* [Problem details]: Only one stretch of the data below is wanted: the lines starting at the one with "11. Q47→R is" and ending at the one with "The target was", both included, given again exactly.

Collected data entries:
[Start of Attachment]

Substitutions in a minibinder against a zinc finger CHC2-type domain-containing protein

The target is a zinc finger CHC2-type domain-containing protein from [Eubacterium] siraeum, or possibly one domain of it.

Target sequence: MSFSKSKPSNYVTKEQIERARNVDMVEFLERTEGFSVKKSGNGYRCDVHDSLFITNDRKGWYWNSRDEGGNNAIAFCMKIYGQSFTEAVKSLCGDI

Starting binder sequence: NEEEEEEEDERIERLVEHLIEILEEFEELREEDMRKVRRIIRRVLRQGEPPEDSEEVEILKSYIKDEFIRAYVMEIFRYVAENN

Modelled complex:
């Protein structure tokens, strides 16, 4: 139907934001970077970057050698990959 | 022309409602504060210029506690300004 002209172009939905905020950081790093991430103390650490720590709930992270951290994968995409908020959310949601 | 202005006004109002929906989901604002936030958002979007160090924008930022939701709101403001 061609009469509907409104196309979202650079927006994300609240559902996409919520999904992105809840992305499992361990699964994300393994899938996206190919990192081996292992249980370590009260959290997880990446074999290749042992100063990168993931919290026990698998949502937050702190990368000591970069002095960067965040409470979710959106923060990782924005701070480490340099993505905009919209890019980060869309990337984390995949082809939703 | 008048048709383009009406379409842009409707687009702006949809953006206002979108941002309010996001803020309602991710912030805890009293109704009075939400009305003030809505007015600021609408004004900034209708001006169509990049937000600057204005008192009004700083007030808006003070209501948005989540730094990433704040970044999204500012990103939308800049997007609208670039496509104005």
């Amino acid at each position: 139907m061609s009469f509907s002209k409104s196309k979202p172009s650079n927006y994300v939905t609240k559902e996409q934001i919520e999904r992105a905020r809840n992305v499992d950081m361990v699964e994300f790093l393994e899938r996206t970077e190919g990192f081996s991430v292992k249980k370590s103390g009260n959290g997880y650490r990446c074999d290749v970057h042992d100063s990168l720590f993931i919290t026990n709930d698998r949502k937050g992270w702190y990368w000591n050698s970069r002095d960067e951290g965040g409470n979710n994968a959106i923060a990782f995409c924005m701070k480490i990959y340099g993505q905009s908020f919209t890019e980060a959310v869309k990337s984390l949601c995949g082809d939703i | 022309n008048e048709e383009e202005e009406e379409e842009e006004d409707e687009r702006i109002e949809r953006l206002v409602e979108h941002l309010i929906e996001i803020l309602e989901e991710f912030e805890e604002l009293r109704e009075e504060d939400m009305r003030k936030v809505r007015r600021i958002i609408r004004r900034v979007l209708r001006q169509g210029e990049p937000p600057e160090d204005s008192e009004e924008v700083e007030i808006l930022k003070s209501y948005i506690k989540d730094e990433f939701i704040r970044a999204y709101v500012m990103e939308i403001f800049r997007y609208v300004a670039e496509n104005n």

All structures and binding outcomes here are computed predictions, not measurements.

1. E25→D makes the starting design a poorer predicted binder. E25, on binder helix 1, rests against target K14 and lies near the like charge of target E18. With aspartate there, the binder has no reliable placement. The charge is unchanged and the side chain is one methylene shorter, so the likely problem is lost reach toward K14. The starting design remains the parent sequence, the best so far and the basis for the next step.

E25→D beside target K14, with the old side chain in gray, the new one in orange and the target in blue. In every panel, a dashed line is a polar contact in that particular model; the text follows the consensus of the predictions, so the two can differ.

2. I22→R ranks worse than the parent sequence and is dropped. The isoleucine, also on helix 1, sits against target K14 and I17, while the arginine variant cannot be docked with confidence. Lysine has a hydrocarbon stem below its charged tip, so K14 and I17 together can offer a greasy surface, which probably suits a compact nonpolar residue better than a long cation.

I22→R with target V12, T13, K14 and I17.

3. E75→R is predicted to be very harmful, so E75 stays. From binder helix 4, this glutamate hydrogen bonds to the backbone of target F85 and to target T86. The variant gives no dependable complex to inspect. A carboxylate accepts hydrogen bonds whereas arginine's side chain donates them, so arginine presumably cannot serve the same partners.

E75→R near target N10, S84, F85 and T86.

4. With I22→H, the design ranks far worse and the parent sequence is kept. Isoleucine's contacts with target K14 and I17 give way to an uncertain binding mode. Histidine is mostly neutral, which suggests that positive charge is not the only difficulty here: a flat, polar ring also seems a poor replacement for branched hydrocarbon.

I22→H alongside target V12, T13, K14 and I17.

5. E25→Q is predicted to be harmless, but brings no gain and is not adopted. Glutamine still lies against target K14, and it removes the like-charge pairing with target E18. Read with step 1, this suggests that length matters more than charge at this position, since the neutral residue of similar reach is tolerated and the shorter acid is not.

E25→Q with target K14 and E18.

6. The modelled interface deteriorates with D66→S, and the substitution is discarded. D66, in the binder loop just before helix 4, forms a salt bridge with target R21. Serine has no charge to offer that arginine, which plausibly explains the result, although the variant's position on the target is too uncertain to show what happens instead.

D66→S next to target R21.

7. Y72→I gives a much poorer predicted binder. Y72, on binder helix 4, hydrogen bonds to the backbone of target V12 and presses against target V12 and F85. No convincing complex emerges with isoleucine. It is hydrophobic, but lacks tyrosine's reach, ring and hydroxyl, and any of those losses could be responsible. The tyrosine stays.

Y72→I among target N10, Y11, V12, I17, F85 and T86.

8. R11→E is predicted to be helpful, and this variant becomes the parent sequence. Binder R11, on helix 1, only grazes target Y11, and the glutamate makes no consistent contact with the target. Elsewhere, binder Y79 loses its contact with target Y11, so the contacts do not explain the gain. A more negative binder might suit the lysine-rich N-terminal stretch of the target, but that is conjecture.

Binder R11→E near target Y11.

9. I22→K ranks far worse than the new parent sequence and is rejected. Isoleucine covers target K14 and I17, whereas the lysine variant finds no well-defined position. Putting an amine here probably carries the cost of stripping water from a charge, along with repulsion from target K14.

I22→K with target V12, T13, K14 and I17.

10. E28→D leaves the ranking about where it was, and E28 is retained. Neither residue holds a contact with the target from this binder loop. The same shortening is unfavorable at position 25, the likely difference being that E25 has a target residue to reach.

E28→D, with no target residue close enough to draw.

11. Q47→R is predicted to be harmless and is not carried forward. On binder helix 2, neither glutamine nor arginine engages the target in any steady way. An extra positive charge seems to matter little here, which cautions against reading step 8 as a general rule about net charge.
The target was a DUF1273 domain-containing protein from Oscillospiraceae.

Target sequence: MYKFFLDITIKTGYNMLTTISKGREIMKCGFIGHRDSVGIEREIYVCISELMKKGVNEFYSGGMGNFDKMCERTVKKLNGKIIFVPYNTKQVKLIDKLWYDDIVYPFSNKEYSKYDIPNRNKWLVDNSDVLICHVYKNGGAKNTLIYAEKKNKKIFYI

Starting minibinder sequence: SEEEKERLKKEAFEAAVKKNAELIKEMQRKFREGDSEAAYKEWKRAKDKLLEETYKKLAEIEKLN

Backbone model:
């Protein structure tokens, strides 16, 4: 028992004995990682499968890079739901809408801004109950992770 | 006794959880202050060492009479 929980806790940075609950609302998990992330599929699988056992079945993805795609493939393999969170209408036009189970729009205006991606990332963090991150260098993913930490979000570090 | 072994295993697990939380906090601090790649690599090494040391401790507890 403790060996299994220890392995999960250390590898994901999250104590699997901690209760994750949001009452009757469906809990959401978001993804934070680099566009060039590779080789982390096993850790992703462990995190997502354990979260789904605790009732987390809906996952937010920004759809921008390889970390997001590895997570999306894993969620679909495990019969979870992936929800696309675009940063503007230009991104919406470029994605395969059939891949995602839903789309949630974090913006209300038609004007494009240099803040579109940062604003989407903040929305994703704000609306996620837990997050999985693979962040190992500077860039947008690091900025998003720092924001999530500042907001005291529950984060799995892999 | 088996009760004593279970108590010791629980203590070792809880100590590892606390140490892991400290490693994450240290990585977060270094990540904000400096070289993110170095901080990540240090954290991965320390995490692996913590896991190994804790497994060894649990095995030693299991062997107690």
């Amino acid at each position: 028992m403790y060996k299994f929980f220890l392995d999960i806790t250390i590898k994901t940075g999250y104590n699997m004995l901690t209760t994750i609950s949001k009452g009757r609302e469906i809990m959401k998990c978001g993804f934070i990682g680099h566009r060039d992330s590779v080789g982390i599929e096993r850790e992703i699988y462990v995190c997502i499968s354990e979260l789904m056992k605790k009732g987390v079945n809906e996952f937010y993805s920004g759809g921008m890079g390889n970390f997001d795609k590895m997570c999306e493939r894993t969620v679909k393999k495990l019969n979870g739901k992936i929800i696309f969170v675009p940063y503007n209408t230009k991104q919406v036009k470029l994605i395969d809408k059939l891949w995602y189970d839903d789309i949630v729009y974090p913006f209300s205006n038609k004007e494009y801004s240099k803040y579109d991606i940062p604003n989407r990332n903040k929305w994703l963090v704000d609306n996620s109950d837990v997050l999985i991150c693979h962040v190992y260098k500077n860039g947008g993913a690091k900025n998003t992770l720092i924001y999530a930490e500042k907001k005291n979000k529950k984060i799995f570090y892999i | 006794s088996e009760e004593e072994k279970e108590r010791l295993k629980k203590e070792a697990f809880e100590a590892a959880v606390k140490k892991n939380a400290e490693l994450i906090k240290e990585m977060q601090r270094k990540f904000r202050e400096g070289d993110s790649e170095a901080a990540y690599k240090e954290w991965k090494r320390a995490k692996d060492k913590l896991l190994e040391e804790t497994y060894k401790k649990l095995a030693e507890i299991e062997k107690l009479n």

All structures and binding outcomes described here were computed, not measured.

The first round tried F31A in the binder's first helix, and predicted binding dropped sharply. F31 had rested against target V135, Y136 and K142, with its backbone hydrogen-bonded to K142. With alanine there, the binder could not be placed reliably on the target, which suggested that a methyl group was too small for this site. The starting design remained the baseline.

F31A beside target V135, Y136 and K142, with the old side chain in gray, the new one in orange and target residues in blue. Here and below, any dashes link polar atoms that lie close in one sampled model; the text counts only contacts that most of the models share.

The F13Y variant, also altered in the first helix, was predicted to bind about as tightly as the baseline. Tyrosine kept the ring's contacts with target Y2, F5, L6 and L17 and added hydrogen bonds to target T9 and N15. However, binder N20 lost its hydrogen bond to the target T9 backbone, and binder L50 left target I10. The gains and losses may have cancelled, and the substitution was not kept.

[End of Attachment]

* [Solution]:
11. Q47→R is predicted to be harmless and is not carried forward. On binder helix 2, neither glutamine nor arginine engages the target in any steady way. An extra positive charge seems to matter little here, which cautions against reading step 8 as a general rule about net charge.
The target was a DUF1273 domain-containing protein from Oscillospiraceae.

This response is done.